不同的釀酒方法會在酒器上留下不同的殘留物組合:如果是谷芽酒,那么谷物的穎殼以及具有發酵特征(糖化和糊化)的淀粉粒有可能保存在釀酒器物的內壁上;對穎殼植硅體和淀粉粒的種屬鑒定有助于了解釀酒原料的成分。如果是麹酒,與酒麹有關的霉菌及具有發酵特征的淀粉粒可能會保留在釀酒器壁上。口嚼酒的釀造不需要谷物發芽,也不需要制麹,因此殘留物中可能主要存在有發酵特征的淀粉粒。另外,無論哪種釀酒方法都需要利用酵母發酵,因此酵母的存在是非常重要的釀酒證據。根據我們近年來對釀酒陶器殘留物的分析,黃河中游新石器時期釀酒器上顯示有谷芽酒和麹酒兩種方法的證據。根據霉菌的型態鑒定,麹酒中的霉菌主要包括曲霉(Aspergillus)、根霉(Rhizopus)和毛霉(Mucor)。山東東賈柏北辛文化時期的陶器曾用來釀造麹酒(主要利用根霉)和口嚼酒。
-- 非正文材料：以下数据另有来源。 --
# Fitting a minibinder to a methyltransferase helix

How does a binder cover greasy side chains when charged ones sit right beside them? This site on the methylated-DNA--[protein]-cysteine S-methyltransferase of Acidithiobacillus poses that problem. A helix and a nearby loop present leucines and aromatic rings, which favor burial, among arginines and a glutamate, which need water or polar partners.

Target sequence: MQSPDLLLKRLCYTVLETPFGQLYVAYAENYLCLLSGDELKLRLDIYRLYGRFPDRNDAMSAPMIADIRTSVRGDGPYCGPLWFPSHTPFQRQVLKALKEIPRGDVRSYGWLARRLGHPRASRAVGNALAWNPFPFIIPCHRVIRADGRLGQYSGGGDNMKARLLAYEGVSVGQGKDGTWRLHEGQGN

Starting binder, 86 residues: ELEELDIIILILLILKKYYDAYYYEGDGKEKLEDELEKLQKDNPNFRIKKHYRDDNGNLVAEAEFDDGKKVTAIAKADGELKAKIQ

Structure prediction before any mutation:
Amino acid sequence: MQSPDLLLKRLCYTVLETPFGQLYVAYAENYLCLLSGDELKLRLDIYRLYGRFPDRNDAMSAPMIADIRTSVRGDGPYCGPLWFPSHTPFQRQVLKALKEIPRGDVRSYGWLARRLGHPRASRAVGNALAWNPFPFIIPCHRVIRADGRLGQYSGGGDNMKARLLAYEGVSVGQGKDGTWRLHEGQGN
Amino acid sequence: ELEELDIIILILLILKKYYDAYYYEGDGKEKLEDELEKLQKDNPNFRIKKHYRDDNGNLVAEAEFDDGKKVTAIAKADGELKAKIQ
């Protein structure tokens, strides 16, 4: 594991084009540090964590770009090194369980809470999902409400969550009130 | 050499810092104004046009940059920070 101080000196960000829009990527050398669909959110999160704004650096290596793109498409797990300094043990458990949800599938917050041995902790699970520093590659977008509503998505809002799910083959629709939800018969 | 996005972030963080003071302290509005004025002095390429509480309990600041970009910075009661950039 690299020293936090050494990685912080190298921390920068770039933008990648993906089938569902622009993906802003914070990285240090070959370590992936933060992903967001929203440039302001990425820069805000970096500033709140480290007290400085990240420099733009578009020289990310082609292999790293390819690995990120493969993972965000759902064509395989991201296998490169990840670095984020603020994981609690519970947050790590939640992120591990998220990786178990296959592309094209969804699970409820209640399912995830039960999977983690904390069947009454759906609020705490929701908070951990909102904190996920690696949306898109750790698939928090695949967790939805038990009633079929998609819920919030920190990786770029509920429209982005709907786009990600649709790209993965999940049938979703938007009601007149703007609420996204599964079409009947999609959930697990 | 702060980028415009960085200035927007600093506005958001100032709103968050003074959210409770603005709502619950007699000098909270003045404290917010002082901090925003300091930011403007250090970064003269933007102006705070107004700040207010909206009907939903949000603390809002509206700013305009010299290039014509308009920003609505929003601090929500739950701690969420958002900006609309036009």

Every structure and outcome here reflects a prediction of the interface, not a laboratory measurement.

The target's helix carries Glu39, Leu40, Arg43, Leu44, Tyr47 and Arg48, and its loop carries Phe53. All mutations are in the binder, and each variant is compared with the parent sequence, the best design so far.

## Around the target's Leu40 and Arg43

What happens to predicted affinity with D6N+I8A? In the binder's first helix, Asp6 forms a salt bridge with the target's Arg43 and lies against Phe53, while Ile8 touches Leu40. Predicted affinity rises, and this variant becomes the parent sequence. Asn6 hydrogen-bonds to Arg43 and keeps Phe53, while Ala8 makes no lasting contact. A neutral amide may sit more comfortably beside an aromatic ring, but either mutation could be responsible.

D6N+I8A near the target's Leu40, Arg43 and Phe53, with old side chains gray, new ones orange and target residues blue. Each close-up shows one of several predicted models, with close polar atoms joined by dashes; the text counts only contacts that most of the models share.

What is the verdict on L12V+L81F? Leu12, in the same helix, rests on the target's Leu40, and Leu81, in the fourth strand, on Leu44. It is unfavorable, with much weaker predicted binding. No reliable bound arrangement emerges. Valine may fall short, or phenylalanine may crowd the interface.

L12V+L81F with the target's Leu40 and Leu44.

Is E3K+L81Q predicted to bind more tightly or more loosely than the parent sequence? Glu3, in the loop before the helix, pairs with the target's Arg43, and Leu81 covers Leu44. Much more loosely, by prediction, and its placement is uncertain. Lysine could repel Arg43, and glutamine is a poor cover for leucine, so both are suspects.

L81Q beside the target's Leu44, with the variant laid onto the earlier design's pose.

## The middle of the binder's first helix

谷物釀酒的重要證據之一是存在具有發酵特征的淀粉粒。在釀酒發酵過程中淀粉粒會受到破壞,包括淀粉酶分解、糖化時水溫加熱(65℃~70℃)造成的糊化,以及一部分原料可能經過蒸煮造成的糊化。這三種損傷特征可以從形態上區分:I類,由于酶分解而出現的損傷為:淀粉粒部分缺失、中心凹陷、出現裂痕及微型凹坑、消光十字模糊等。II類,由于淀粉酶分解以及糖化時加熱的綜合作用造成的糊化損傷為:中心部分幾乎完全缺失,僅保存邊緣部分并在偏光鏡下顯示雙折射光澤,有些具有膨脹變形的糊化特征,消光十字模糊或消失等。III類,由于蒸煮造成的糊化損傷為:淀粉粒比較均勻地向周邊膨脹,而不見中心部分缺失的現象,消光十字模糊或消失等。值得注意的是,由于酶一類的微生物存在于自然界中,受到微生物分解的淀粉粒也會出現在土壤中或其他類型的器物上,如磨盤和磨棒。因此,如果器物上僅發現有上述I類損傷淀粉粒,不能作為釀酒的證據。同樣,III類損傷淀粉粒有可能出現在與釀酒無關的、蒸煮食物的炊具上,因此也不能單獨作為釀酒的證據。II類損傷淀粉粒是酶分解和低溫糖化的綜合作用的結果,一般不會出現在與釀酒無關的土壤里和器物上,可視為最具代表性的釀酒損傷特征。如果陶器上的淀粉粒具有所有三類損傷特征(尤其是II類),并與酵母細胞共存,則可以作為釀酒遺存的有力證據。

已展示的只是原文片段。